▸ Work to complete: Reproduce nothing but the lines from the one containing "M33Q near HPr's" to the end of the records below, each exactly as written.

[Records from a data source]
□ □ □

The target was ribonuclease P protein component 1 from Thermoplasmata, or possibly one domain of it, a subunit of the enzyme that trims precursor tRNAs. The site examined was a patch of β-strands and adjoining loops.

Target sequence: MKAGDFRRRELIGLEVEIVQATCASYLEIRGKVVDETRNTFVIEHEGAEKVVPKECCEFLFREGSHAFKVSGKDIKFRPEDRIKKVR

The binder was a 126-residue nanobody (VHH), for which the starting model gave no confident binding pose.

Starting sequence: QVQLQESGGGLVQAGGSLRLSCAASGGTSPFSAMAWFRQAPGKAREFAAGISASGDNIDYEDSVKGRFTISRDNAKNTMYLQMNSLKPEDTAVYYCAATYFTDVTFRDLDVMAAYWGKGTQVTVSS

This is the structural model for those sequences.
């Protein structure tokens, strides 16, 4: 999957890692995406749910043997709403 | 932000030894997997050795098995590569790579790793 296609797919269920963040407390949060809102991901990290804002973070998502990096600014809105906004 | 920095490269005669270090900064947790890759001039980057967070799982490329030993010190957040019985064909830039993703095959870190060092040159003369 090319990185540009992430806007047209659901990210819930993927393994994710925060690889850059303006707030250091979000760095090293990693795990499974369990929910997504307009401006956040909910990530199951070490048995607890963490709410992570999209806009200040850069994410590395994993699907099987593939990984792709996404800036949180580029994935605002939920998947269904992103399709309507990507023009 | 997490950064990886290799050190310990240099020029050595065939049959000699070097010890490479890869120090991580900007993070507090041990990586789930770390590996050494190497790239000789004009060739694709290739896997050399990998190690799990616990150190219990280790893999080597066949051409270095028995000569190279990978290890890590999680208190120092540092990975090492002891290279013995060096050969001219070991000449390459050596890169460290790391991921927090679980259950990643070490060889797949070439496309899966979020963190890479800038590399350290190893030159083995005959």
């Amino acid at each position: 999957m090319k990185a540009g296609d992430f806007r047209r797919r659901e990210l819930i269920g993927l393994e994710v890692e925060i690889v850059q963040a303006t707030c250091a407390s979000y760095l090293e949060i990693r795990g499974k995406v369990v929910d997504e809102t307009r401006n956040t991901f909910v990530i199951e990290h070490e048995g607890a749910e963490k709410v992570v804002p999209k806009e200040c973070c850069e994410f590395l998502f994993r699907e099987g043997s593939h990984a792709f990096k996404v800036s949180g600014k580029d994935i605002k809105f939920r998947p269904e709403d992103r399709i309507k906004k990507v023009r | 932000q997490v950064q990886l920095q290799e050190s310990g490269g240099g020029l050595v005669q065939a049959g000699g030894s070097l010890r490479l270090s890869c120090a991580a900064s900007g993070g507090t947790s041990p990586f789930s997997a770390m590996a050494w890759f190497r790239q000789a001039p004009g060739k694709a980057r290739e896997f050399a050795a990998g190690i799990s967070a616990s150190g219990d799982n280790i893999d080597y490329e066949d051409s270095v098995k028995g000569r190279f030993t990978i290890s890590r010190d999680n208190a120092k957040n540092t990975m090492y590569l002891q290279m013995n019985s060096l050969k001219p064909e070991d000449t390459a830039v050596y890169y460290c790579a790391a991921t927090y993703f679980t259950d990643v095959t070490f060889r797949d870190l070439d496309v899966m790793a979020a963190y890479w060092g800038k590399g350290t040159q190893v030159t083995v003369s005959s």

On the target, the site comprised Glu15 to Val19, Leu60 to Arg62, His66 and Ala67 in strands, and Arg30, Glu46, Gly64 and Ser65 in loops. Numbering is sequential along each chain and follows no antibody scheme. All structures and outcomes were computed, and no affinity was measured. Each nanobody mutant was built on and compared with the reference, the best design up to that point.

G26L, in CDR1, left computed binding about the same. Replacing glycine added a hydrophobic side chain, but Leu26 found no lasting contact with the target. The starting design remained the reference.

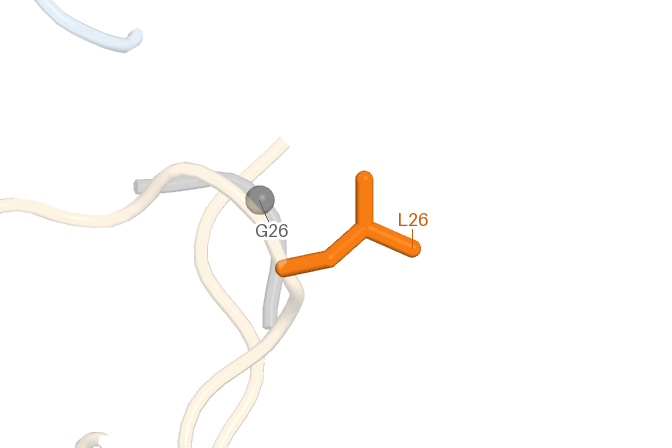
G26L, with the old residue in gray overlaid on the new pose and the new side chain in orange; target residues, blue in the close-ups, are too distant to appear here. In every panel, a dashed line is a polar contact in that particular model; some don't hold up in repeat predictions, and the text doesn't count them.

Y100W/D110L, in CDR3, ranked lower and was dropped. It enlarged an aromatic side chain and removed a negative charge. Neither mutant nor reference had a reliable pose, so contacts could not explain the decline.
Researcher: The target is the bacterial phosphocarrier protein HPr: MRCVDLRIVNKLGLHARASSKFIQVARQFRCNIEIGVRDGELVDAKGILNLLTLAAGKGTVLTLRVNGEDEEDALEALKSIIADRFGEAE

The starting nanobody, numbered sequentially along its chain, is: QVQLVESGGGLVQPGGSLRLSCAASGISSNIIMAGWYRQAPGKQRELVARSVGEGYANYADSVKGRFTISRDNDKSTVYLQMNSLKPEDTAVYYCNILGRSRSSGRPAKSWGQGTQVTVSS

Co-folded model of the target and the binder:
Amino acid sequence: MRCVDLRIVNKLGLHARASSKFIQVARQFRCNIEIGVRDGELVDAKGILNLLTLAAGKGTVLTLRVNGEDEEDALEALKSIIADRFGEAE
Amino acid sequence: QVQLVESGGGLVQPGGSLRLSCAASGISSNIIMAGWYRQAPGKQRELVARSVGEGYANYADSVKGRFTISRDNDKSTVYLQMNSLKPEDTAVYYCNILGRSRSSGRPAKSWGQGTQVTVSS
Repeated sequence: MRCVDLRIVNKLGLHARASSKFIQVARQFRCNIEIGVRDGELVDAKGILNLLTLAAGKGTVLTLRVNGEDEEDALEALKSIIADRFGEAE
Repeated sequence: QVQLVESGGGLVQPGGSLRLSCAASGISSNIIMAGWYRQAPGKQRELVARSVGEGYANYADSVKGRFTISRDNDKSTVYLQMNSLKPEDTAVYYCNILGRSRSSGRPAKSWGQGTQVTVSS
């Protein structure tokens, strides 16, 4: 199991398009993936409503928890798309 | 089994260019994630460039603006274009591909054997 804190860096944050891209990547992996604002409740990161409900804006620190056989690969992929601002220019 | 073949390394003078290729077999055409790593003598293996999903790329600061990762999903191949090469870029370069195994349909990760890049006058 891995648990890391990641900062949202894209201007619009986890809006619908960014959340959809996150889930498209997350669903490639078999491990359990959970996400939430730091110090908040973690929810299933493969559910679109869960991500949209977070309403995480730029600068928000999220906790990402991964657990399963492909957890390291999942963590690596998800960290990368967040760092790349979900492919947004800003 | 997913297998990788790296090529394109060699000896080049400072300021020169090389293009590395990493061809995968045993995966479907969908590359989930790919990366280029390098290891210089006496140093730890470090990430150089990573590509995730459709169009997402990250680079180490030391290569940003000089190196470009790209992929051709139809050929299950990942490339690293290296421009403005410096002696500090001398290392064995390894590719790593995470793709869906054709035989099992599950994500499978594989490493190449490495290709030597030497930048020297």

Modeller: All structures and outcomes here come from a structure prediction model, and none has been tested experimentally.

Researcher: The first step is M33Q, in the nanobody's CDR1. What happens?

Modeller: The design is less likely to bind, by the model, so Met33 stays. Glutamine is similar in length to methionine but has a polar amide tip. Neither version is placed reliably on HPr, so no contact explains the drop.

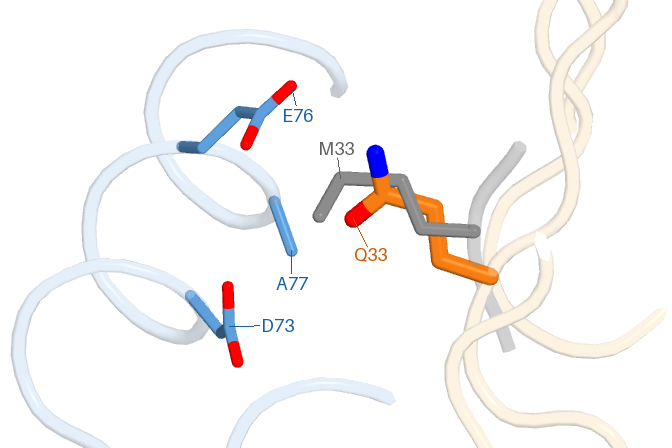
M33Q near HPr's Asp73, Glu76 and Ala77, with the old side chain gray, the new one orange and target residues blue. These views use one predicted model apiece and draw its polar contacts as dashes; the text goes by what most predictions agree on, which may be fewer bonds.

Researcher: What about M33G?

□ □ □

▸ Solved exercise:
M33Q near HPr's Asp73, Glu76 and Ala77, with the old side chain gray, the new one orange and target residues blue. These views use one predicted model apiece and draw its polar contacts as dashes; the text goes by what most predictions agree on, which may be fewer bonds.

Researcher: What about M33G?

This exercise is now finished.